Stanzas 55–57: A question and answer on the right and wrong thinking.

Stanzas 58–60: A question and answer on the Word.

Stanzas 61–63: Further questions answered by emphasis on need for love and Waheguru.

Stanzas 64–65: Question and answer on the mind and the self.

Stanzas 66–67: Further questions and answers on the foundation of creation.
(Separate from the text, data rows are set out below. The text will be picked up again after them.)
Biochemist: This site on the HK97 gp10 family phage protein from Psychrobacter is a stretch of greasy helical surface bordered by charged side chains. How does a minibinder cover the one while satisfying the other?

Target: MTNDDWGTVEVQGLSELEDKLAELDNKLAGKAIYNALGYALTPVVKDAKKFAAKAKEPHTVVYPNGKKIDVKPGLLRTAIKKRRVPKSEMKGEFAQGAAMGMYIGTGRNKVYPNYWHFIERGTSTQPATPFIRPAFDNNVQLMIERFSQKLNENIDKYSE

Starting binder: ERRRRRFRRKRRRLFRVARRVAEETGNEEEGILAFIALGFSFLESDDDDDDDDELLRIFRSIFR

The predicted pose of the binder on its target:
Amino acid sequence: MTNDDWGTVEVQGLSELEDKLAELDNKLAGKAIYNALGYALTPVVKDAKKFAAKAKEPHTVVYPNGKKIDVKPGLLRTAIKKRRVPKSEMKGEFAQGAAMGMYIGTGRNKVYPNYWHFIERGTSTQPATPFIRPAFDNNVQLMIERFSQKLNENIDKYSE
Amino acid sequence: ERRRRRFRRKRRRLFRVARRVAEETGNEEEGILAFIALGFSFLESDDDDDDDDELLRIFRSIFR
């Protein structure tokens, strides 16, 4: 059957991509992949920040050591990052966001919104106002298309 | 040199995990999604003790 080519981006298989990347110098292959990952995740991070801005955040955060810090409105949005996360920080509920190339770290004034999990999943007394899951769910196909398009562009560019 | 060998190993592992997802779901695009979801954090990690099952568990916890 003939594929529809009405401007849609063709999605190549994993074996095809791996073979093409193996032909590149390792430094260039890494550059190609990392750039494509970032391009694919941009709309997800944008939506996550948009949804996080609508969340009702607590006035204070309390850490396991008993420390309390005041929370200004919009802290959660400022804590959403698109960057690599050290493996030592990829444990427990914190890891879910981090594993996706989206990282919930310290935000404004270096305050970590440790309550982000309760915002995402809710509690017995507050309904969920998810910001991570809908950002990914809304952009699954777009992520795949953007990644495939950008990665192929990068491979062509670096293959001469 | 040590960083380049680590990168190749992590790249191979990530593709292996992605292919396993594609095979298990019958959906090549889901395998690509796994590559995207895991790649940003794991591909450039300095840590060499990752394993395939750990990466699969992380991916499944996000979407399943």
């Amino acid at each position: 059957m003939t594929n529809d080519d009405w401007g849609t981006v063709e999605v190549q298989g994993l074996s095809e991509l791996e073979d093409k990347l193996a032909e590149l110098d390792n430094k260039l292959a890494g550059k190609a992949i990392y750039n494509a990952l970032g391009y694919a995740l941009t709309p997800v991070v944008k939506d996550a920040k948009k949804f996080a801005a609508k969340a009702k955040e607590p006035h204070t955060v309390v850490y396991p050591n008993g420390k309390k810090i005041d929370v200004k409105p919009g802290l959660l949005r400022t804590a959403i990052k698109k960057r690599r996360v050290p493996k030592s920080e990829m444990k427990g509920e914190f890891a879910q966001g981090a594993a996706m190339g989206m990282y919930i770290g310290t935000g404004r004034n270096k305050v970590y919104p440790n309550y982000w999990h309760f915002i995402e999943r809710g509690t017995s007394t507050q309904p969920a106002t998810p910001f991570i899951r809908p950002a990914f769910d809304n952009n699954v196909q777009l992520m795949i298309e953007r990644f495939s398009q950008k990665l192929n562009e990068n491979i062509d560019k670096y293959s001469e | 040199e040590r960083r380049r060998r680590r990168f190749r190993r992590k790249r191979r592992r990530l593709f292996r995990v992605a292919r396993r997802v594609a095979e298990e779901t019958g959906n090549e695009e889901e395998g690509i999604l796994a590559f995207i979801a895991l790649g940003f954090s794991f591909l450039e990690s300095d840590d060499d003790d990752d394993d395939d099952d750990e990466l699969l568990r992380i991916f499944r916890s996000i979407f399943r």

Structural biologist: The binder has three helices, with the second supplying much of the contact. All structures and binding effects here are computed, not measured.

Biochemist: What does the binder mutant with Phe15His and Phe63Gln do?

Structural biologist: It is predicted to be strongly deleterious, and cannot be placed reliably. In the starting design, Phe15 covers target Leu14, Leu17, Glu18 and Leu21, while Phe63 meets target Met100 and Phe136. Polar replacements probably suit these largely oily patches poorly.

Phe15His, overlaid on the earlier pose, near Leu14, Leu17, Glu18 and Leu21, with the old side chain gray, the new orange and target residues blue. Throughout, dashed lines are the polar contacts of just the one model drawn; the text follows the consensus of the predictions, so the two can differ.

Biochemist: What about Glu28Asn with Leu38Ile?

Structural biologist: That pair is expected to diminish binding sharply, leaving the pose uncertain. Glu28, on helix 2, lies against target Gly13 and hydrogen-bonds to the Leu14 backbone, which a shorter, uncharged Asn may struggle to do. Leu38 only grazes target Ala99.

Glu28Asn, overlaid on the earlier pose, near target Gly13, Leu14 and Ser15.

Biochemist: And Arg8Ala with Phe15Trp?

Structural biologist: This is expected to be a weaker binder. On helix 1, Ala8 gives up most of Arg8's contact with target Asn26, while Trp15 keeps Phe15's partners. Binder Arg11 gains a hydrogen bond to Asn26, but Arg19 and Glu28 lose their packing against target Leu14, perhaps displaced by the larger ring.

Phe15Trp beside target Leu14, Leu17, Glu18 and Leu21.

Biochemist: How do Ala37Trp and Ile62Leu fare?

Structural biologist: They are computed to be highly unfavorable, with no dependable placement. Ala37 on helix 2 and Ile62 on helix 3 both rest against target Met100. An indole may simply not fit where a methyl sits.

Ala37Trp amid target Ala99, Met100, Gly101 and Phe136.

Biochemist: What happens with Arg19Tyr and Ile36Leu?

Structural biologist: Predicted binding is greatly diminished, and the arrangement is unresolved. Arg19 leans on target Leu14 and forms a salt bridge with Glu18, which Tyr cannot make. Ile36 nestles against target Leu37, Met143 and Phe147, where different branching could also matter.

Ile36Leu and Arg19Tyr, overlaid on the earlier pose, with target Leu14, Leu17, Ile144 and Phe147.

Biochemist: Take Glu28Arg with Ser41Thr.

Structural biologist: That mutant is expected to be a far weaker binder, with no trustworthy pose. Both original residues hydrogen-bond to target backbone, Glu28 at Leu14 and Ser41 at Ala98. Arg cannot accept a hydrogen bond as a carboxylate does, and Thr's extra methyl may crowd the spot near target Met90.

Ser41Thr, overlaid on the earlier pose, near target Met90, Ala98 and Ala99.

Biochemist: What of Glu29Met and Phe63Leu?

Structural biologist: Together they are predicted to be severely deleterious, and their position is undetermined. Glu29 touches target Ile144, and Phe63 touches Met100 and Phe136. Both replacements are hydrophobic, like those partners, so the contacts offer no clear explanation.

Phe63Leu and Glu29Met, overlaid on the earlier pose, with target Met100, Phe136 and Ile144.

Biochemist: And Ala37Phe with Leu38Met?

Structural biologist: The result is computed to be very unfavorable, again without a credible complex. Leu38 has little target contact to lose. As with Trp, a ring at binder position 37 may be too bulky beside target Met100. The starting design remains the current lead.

Stanzas 68–73: Concluding statement by Nanak summarizing his teachings on the Gurmukh, Waheguru and the nature of true yoga.

== Content ==

The discussion explains differences of Gurmat with Yoga. During the discussion with Siddhas, Guru Nanak explains that renunciation and austerities are not essential for achieving liberation. For eg: Consider the following hymns which explain the differences between the two paths.

Yogi Loharipa says

Away from stores and highways, we live in the woods, among plants and trees. For food, we take fruits and roots. This is the spiritual wisdom spoken by the renunciates. We bathe at sacred shrines of pilgrimage, and obtain the fruits of peace; not even an iota of filth sticks to us. This is the Way of Yoga.

— Guru Granth Sahib 938

Guru Nanak responds

In the stores and on the road, do not sleep; do not let your consciousness covet anyone else's home. Without the Name, the mind has no firm support; O Nanak, this hunger never departs. The Guru has revealed the stores and the city within the home of my own heart, where I intuitively carry on the true trade. Sleep little, and eat little; O Nanak, this is the essence of wisdom.

— Guru Granth Sahib 939

Yogi Loharipa says

Wear the robes of the sect of Yogis who follow Gorakh; put on the ear-rings, begging wallet and patched coat. Among the twelve schools of Yoga, ours is the highest; among the six schools of philosophy, ours is the best path. This is the way to instruct the mind, so you will never suffer beatings again.

— Guru Granth Sahib 939

Guru Nanak responds

Following is the way that Yoga is attained. Let constant absorption in the Word of the Shabad deep within be your ear-rings; eradicate egotism and attachment. Discard sexual desire, anger and egotism, and through the Word of the Guru's Shabad, attain true understanding. For your patched coat and begging bowl, see the Lord God pervading and permeating everywhere; O Nanak, the One Lord will carry you across. True is our Lord and Master, and True is His Name. Analyze it, and you shall find the Word of the Guru to be True. Let your mind turn away in detachment from the world, and let this be your begging bowl. Let the lessons of the five elements be your cap. Let the body be your meditation mat, and the mind your loin cloth. Let truth, contentment and self-discipline be your companions. O Nanak, the Gurmukh dwells on the Naam, the Name of the Lord.